During my first listen to The Female Thief's debut album memories of landscapes rushed in to fill the wild space created by the vivid pulsing & tearing of their strings & voices. Mostly of moorlands, but also of bramble tangled alleyways, purple rivers buried under roads & the grey grounds of English churches.

There are shades of Bert Jansch, the chamber folk of A Silver Mt Zion circa 'Horses in the Sky', the fragile mysteries of Jason Molina's quaking hymns & the esoteric mountain-poetics of Phil Elverum's Mount Eerie. It's my hands-down favourite British folk record of the past few years. It has a love of the old songs but also finds some undiscovered cave walls to adorn with bloody handprints in shivering torchlight. It's got a spine chilling weight & the painful romance & freedom of heart that brings the spirit of Dick Gaughan to mind. It burns like the sun escaping the firewood.
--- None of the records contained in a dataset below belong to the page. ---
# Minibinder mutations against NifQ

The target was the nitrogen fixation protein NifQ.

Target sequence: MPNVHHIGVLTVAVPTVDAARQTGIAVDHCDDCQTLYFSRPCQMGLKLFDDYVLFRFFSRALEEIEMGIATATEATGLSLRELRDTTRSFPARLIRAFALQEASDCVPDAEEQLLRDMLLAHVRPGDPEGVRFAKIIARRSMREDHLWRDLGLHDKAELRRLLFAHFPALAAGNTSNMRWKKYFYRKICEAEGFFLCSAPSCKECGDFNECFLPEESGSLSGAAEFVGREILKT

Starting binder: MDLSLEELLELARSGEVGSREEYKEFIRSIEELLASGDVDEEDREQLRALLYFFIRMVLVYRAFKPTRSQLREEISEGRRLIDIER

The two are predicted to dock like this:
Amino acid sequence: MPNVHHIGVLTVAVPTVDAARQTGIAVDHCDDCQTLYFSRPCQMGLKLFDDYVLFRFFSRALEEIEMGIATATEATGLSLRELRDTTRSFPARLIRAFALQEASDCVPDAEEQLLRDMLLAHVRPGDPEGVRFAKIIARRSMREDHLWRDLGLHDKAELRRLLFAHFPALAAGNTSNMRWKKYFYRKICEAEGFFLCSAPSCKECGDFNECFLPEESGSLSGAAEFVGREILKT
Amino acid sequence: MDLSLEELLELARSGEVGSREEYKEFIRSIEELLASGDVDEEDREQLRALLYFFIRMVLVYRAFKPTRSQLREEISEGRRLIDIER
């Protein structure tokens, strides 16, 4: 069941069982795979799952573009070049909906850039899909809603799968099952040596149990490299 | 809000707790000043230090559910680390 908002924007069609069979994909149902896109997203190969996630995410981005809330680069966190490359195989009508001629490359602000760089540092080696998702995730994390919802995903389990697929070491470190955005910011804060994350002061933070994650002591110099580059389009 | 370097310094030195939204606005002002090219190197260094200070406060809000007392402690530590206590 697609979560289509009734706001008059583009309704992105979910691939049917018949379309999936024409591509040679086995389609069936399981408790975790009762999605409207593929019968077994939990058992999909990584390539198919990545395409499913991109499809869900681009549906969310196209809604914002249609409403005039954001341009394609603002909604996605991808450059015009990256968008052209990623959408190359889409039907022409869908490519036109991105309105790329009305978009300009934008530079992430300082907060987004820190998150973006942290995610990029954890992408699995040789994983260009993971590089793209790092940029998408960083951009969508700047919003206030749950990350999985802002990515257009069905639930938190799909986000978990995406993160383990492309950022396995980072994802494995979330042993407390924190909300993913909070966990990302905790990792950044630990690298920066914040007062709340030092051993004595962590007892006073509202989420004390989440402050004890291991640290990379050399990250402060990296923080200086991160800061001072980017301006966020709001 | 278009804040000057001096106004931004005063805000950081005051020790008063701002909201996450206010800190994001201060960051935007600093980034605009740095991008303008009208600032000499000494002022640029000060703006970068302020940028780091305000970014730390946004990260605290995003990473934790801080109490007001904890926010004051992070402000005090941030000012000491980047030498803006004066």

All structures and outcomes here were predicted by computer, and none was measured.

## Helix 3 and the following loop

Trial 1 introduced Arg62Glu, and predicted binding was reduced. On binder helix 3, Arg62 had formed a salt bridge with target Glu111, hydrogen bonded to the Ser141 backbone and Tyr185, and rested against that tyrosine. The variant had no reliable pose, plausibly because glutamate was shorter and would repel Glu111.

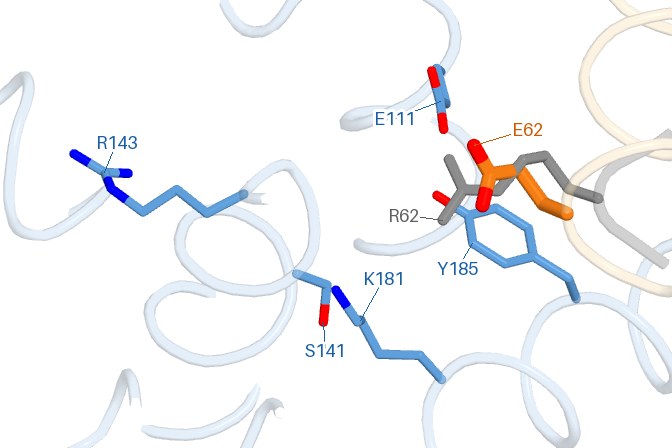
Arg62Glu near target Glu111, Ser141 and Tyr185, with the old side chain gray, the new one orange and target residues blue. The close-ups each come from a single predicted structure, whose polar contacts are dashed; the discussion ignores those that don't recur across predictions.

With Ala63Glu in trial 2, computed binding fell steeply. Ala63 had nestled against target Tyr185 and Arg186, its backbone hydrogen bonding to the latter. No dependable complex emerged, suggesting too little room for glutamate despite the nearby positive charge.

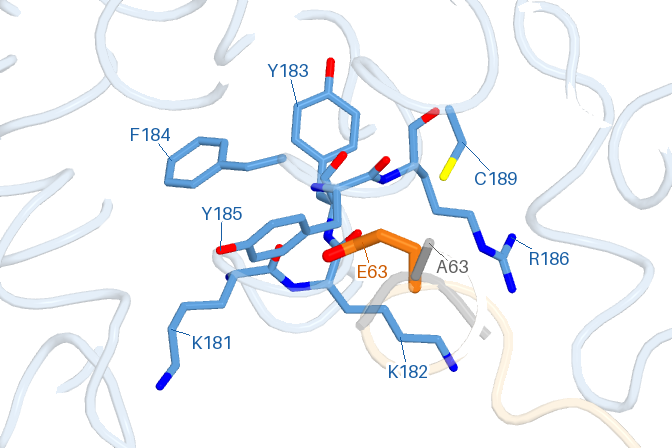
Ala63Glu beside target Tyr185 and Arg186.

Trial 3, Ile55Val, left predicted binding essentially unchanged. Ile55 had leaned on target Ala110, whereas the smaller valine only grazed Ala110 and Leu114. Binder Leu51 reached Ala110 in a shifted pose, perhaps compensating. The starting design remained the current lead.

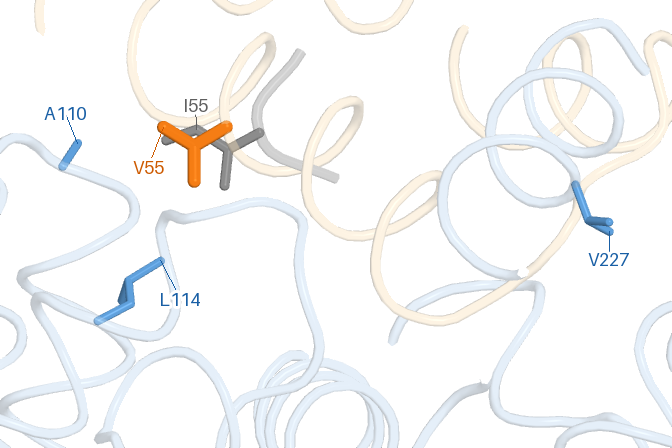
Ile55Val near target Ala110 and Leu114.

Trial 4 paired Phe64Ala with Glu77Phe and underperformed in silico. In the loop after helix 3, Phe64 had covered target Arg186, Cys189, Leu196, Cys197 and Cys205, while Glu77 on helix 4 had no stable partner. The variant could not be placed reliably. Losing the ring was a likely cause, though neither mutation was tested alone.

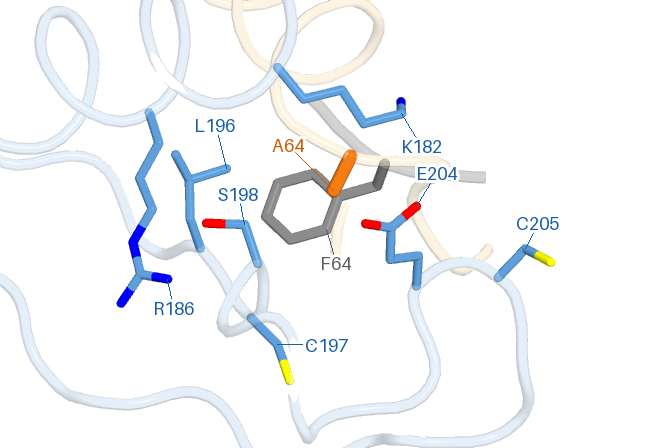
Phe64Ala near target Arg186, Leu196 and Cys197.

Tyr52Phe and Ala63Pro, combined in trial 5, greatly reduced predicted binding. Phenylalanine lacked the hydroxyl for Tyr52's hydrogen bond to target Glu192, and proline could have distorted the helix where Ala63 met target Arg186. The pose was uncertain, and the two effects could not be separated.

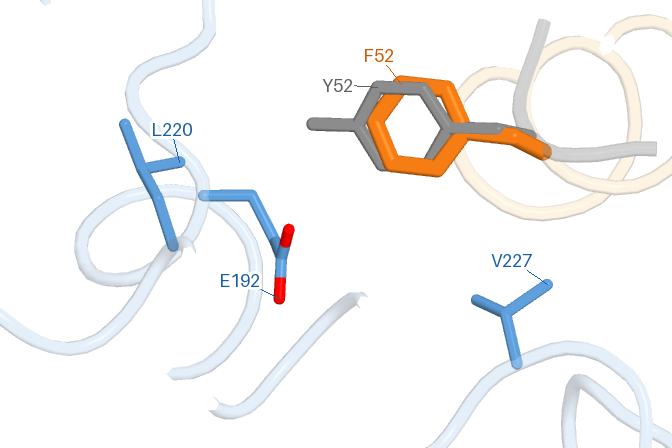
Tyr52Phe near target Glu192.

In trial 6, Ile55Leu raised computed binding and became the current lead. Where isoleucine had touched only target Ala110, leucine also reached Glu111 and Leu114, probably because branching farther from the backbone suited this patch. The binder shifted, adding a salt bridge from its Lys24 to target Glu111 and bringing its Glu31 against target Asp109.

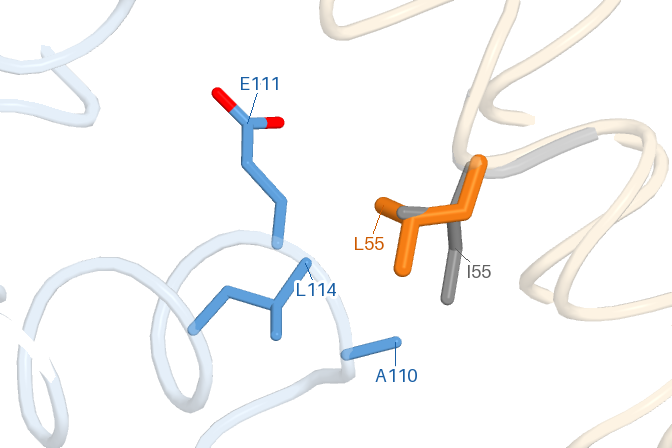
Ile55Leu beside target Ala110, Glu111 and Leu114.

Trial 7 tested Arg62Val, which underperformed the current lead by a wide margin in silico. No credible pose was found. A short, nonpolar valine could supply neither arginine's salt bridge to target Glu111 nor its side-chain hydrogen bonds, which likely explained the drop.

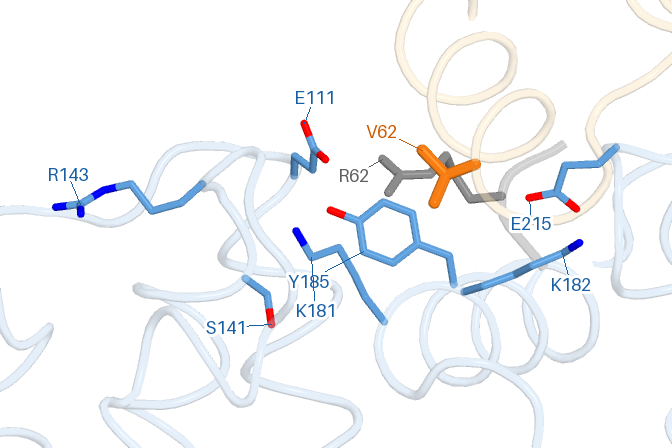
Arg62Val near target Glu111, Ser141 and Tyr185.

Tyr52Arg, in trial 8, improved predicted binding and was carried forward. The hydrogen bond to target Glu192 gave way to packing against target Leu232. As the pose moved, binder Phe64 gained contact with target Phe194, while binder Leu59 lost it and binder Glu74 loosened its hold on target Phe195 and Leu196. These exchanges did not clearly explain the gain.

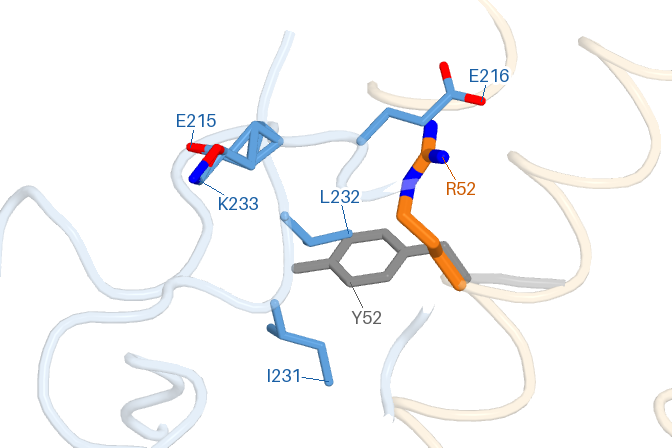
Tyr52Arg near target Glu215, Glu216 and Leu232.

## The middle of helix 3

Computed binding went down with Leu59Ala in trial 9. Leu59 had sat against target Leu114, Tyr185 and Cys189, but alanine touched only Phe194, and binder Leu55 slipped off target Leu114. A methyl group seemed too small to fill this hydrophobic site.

Their songs are formed of the spanish guitar & words of David Hobbs & the cello & contrebasse of Jack Kindred-Boothby. They recorded the album in Jack's adopted home of Anglesey, & the unique & unforgiving lament of the celtic west coast beats deep in this record, but the sun shines also. They are linked to the alternately bleak & whimsical power of Alasdair Roberts' 'No Earthly Man', partly by their inclusion of a heavy rendition of the traditional 'Lyke Wake Dirge' (which also appears on Roberts' classic), but also in the spirit of Hobbs' nimble picking & untethered lyrics. His words consistently surprise in their ability to leap from open-hearted, simple, everyday sincerity to mystical abstraction & back again, giving neither state preference nor authority. His guitar playing is remarkable, flickering & flourishing & settling into kaleidoscopic folk grooves, giving the nylon strings the voices of every season.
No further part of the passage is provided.